======== Supplied records

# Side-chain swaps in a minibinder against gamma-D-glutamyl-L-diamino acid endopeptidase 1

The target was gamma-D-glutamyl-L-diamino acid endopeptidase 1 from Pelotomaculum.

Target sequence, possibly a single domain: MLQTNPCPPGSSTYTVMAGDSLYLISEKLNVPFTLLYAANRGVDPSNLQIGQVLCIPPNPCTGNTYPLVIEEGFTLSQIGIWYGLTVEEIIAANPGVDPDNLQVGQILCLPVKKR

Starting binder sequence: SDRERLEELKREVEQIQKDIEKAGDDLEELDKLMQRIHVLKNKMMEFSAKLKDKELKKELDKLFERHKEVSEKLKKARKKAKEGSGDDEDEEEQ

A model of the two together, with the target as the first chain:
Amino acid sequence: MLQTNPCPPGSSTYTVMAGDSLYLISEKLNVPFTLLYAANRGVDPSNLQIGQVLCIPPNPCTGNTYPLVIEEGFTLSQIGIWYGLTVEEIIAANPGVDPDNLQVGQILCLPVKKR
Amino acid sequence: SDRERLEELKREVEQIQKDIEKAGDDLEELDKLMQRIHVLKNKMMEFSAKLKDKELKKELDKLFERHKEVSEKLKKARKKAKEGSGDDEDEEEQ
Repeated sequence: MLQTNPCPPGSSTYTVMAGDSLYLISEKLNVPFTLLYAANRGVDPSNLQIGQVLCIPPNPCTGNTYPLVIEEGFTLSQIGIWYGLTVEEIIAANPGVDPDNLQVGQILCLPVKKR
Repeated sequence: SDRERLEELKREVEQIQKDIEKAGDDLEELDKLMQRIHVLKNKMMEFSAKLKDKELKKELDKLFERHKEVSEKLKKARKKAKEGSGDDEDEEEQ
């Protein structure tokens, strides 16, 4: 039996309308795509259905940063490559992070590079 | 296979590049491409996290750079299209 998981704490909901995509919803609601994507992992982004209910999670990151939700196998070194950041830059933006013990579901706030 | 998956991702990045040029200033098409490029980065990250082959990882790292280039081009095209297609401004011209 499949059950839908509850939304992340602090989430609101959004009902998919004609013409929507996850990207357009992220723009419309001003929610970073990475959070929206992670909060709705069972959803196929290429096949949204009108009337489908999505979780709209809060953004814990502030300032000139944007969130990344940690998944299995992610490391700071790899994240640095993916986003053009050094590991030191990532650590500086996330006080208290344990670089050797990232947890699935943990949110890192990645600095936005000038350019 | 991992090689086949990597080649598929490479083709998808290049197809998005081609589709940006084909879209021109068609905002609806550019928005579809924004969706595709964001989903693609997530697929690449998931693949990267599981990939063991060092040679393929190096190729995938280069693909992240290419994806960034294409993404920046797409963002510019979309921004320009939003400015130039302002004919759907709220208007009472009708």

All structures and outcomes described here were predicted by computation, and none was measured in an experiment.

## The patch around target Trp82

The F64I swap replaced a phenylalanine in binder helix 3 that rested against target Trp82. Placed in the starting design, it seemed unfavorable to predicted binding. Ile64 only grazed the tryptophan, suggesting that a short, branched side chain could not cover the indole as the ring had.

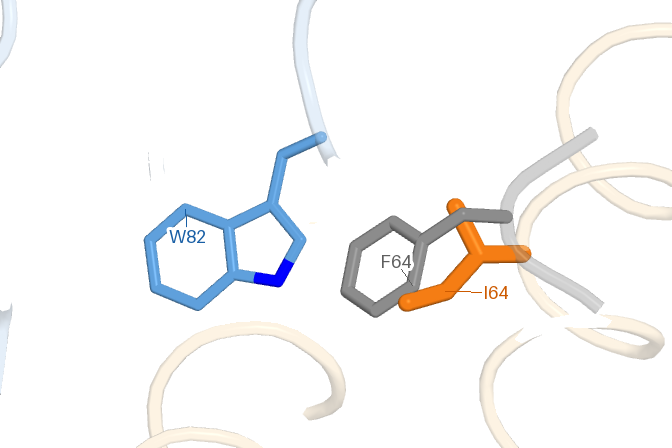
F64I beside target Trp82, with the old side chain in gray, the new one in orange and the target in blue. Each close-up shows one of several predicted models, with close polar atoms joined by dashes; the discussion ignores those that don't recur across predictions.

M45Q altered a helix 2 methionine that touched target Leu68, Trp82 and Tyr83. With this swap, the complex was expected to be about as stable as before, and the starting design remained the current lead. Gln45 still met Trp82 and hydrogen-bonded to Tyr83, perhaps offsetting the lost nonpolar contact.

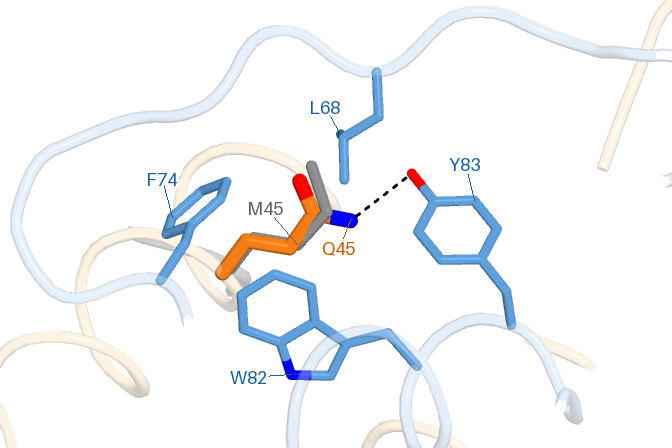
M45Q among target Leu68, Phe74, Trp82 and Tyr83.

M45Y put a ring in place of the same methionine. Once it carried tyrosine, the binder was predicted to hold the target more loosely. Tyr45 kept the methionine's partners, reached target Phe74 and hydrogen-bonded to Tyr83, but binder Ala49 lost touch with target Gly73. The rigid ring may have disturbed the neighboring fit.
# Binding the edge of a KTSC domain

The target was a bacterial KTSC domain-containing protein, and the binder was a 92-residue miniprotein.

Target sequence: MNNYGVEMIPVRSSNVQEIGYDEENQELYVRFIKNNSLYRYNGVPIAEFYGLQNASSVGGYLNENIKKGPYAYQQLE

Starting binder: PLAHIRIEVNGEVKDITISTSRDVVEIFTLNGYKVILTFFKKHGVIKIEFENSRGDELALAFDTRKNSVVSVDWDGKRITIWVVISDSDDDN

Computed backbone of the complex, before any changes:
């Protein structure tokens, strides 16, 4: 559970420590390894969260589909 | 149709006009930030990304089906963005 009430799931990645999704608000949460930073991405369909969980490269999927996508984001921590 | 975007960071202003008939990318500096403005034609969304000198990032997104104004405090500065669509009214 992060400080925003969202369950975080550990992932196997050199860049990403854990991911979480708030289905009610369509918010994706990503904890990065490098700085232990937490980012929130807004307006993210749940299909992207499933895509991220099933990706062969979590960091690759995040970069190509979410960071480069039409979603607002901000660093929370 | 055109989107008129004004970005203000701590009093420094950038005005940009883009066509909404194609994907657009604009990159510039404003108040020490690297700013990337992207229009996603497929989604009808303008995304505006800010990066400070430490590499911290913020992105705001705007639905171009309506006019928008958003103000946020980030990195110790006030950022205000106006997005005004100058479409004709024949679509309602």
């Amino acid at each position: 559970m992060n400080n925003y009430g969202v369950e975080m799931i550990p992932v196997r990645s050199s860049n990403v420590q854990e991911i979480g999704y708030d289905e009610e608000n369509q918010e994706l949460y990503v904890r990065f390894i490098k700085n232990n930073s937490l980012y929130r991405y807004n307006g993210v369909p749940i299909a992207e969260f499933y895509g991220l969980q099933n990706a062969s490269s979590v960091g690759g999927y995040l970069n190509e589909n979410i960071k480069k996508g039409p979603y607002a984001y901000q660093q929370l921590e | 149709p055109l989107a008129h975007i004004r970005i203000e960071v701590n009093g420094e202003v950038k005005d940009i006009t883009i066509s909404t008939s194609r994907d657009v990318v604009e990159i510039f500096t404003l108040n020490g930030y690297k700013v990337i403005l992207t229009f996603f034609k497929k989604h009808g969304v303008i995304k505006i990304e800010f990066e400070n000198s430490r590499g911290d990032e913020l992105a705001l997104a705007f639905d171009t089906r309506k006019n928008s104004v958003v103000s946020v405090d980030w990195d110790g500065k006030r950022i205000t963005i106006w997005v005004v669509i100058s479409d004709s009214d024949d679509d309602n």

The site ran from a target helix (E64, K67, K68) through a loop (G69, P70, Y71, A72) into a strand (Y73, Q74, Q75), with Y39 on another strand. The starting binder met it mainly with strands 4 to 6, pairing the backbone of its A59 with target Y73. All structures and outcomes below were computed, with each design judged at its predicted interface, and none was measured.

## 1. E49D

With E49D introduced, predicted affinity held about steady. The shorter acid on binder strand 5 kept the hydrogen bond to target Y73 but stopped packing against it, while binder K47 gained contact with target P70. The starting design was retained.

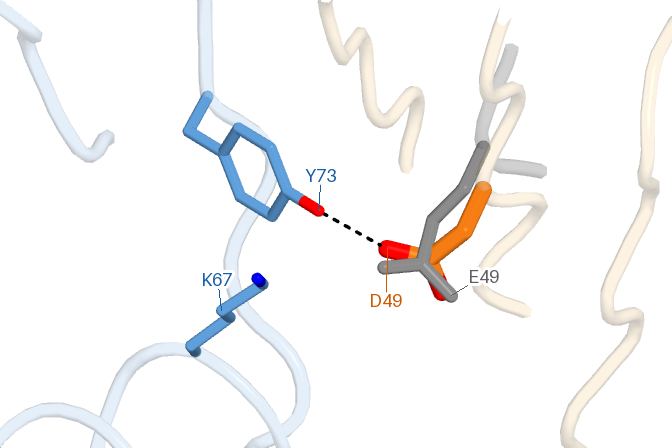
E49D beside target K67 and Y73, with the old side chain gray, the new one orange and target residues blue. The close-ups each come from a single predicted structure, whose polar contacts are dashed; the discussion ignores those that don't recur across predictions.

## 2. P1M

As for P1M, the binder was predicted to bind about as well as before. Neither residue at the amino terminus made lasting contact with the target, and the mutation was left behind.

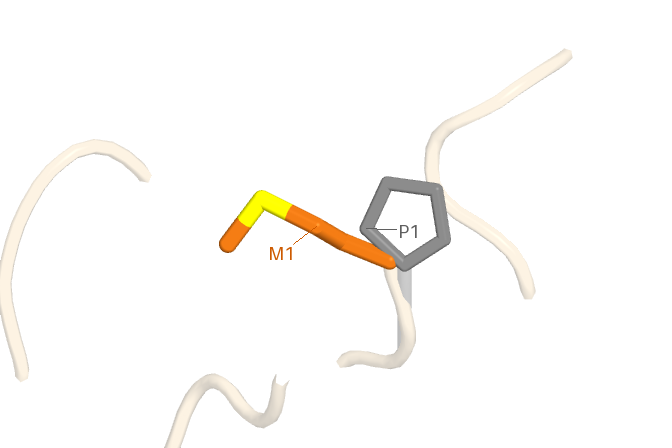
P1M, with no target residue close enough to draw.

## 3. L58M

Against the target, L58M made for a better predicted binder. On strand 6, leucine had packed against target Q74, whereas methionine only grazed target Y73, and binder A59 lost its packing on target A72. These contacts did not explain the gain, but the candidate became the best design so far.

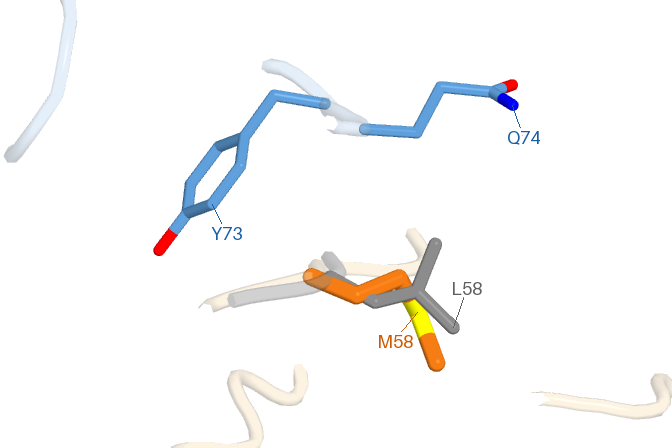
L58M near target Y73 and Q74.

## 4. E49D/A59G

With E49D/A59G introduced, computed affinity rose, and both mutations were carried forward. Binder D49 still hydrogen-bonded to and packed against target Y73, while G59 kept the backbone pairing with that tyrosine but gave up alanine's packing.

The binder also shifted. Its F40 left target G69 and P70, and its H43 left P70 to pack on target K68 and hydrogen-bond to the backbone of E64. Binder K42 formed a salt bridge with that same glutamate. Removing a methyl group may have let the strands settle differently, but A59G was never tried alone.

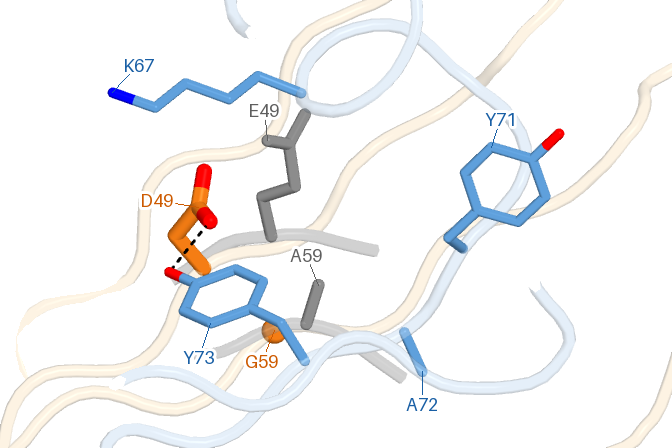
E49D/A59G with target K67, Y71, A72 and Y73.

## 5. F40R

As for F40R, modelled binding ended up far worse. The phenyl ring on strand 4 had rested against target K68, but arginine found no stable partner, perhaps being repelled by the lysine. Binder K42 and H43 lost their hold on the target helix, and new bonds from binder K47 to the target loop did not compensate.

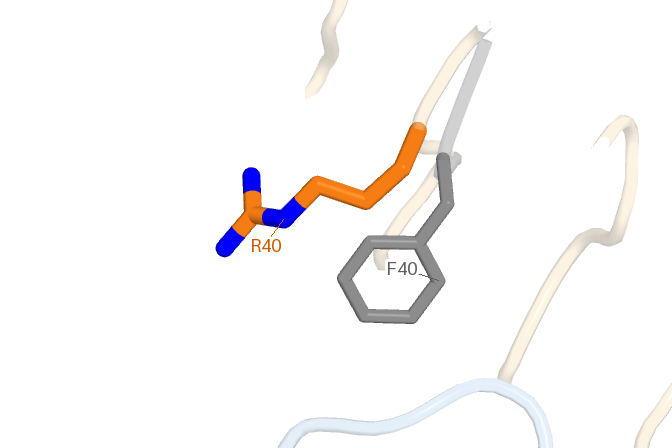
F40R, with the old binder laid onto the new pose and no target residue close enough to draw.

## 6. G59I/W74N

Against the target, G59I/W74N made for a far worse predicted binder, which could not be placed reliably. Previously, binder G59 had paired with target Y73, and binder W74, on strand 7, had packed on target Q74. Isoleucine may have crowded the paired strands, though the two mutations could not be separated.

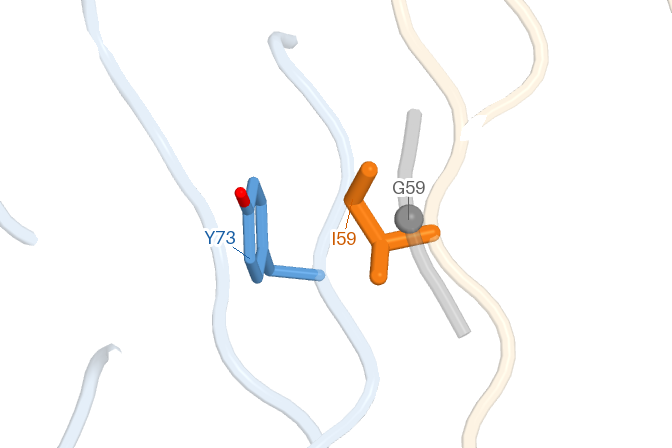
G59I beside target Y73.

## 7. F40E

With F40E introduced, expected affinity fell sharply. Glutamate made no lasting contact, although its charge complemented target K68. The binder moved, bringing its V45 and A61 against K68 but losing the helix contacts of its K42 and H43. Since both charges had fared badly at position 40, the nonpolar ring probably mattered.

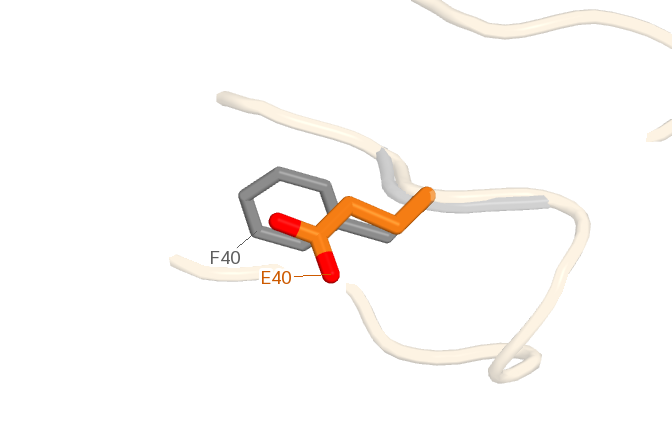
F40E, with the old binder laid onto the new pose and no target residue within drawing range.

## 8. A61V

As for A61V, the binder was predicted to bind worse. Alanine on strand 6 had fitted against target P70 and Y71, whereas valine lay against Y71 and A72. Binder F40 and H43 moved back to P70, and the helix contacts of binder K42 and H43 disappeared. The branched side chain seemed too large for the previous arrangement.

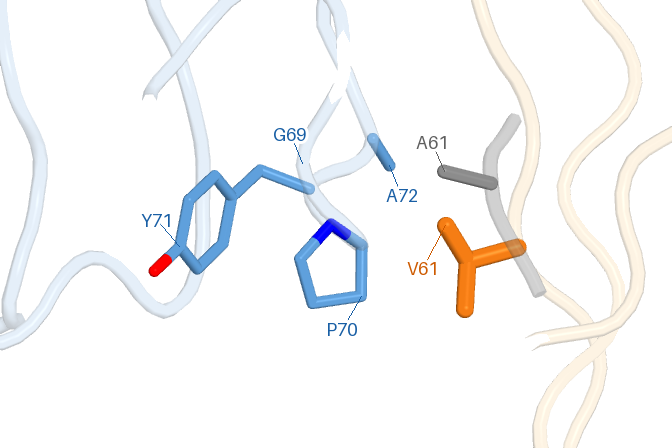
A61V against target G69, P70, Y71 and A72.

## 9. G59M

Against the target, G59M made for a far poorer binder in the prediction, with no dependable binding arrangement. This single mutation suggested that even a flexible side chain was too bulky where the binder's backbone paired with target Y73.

================

§ Action item
Using the records above, pull out each line where the word "predictions" occurs.

§ Exercise output
F64I beside target Trp82, with the old side chain in gray, the new one in orange and the target in blue. Each close-up shows one of several predicted models, with close polar atoms joined by dashes; the discussion ignores those that don't recur across predictions.
E49D beside target K67 and Y73, with the old side chain gray, the new one orange and target residues blue. The close-ups each come from a single predicted structure, whose polar contacts are dashed; the discussion ignores those that don't recur across predictions.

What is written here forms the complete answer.